= Domoko =

Archeologic site in China

Domoko is a ruined village site (known as Old Domoko) located in the eastern region of the Khotan oasis in China, about 20 kilometers north the Domoko administrative center, on the southern arm of the Silk Road. The site is located in the Xinjiang autonomous region.

The village was abandoned in the middle of the 19th century because the shortage of water-supply and the consequently shift of cultivation, according to the local villagers.

==Archaeology==
Domoko was explored by Sir Aurel Stein in 1906 on his first Central Asia expedition. Stein found an abandoned village and described the archaeological remains and conservation conditions of the buildings:

Here we had reached the southern edge of 'old Domoko', an area covered with the remains of a deserted village group. The crumbling ruins of mud-built dwellings, constructed and arranged exactly as in the now inhabited villages of this tract and forming detached groups, seemed to extend, together with the interspersed orchards, cemeteries and fields, for about three miles from east to west. Going towards the north-west we kept between them for nearly three miles.

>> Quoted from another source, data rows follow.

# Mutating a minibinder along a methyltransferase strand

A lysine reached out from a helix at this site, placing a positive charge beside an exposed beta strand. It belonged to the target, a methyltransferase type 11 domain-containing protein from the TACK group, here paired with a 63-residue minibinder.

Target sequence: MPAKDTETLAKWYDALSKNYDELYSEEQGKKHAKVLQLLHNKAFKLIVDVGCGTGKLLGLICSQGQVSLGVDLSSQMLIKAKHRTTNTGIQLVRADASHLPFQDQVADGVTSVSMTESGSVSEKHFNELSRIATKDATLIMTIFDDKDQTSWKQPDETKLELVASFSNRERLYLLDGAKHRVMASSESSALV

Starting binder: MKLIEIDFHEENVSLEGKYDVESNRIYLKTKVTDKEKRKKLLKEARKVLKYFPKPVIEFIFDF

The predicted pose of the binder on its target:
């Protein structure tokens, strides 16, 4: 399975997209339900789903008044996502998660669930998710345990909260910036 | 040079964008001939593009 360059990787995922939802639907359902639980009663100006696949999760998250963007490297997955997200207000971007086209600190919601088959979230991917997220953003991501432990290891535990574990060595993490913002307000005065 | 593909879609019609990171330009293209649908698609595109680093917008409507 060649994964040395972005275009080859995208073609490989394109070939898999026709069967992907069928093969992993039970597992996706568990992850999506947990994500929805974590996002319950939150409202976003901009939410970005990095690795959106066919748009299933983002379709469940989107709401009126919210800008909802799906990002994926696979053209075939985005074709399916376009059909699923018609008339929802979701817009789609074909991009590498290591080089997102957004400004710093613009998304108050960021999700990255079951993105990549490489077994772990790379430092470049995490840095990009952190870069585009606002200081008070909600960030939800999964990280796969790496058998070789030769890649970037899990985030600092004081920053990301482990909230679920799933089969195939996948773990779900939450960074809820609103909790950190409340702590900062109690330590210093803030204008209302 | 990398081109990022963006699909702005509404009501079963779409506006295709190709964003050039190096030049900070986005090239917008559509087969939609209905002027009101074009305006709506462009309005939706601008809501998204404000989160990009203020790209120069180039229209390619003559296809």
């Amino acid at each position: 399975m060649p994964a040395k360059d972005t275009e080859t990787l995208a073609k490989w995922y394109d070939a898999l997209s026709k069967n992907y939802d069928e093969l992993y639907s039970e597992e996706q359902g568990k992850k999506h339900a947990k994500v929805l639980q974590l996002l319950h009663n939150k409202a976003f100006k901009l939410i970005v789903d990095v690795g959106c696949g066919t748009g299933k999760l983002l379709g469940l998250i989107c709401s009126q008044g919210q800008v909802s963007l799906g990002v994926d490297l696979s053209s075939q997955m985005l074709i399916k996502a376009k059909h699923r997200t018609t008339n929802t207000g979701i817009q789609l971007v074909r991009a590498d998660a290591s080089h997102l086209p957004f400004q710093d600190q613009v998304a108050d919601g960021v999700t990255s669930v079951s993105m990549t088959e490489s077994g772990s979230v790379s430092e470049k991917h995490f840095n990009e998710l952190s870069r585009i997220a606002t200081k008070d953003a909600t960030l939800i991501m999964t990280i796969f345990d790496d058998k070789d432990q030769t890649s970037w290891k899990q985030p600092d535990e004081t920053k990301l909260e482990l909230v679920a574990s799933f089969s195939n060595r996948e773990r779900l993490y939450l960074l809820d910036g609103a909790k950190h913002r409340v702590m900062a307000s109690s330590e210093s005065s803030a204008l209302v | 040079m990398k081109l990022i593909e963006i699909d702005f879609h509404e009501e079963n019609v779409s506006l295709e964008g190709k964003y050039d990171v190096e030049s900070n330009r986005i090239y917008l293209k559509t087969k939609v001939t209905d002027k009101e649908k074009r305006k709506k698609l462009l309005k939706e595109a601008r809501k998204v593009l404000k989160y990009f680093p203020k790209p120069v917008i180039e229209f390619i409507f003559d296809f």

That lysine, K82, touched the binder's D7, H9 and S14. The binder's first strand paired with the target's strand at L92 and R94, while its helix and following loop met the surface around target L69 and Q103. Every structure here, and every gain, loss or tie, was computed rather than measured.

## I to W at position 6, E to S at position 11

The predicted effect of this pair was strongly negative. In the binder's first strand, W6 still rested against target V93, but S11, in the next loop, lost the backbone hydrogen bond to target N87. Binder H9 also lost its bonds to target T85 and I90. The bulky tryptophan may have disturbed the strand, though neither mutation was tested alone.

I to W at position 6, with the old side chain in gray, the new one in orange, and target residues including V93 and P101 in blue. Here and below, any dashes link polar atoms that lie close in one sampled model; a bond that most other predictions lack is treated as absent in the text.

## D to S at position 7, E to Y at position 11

The mud-walls, strengthened by the insertion of vertical bundles of Kumush, still rose often 4 to 5 ft. above the ground, and the massive fireplaces were intact even to a greater height […] The deserted homesteads had been stripped of all materials that could be of use, such as beams, wooden doorposts, &c. As scarcely any sand had accumulated about the crumbling ruins, their rapid and complete disappearance seemed inevitable as soon as erosion set in.
— Aurel Stein, Ancient Khotan: Vol. I p. 458

Excavations were apparently "rushed" as Stein was keen to return to Niya, a site where he was carrying out more thorough excavations.

==Art and Artefacts==
The finds from Domoko appear to have consisted primarily of wooden panels, located in the ruins of a sanctuary near the oasis. The rectangular panels were painted with images of Buddha, Bodhisattvas and various other Buddhist-Hindu deities. One of key points of interest relating to the Silk Roads is the exchange of ideas, particularly in regards to technology and religion. Some of the most significant finds have been those related to the development and expansion of Buddhism in China. The most famous examples are the silk paintings and scrolls found at Dunhuang and given to the British Museum by Aurel Stein.

==Oases and UNESCO==
More recently the oases of the Silk Road have re-entered archaeological discourse. As UNESCO tries to incorporate a more diverse range of sites into its 'World Heritage' portfolio, the concept of 'serial nominations' has emerged. The oases positioned along the Silk Road were pivotal to its existence, providing fresh supplies and diverse markets to the trading caravans. Nominations for the sites that made up the 'Silk Road's Oasis Route in China' are now being identified, and will make up a part of the far more extensive serial nomination, the aim of which is to include key sites across the entire Silk Road route.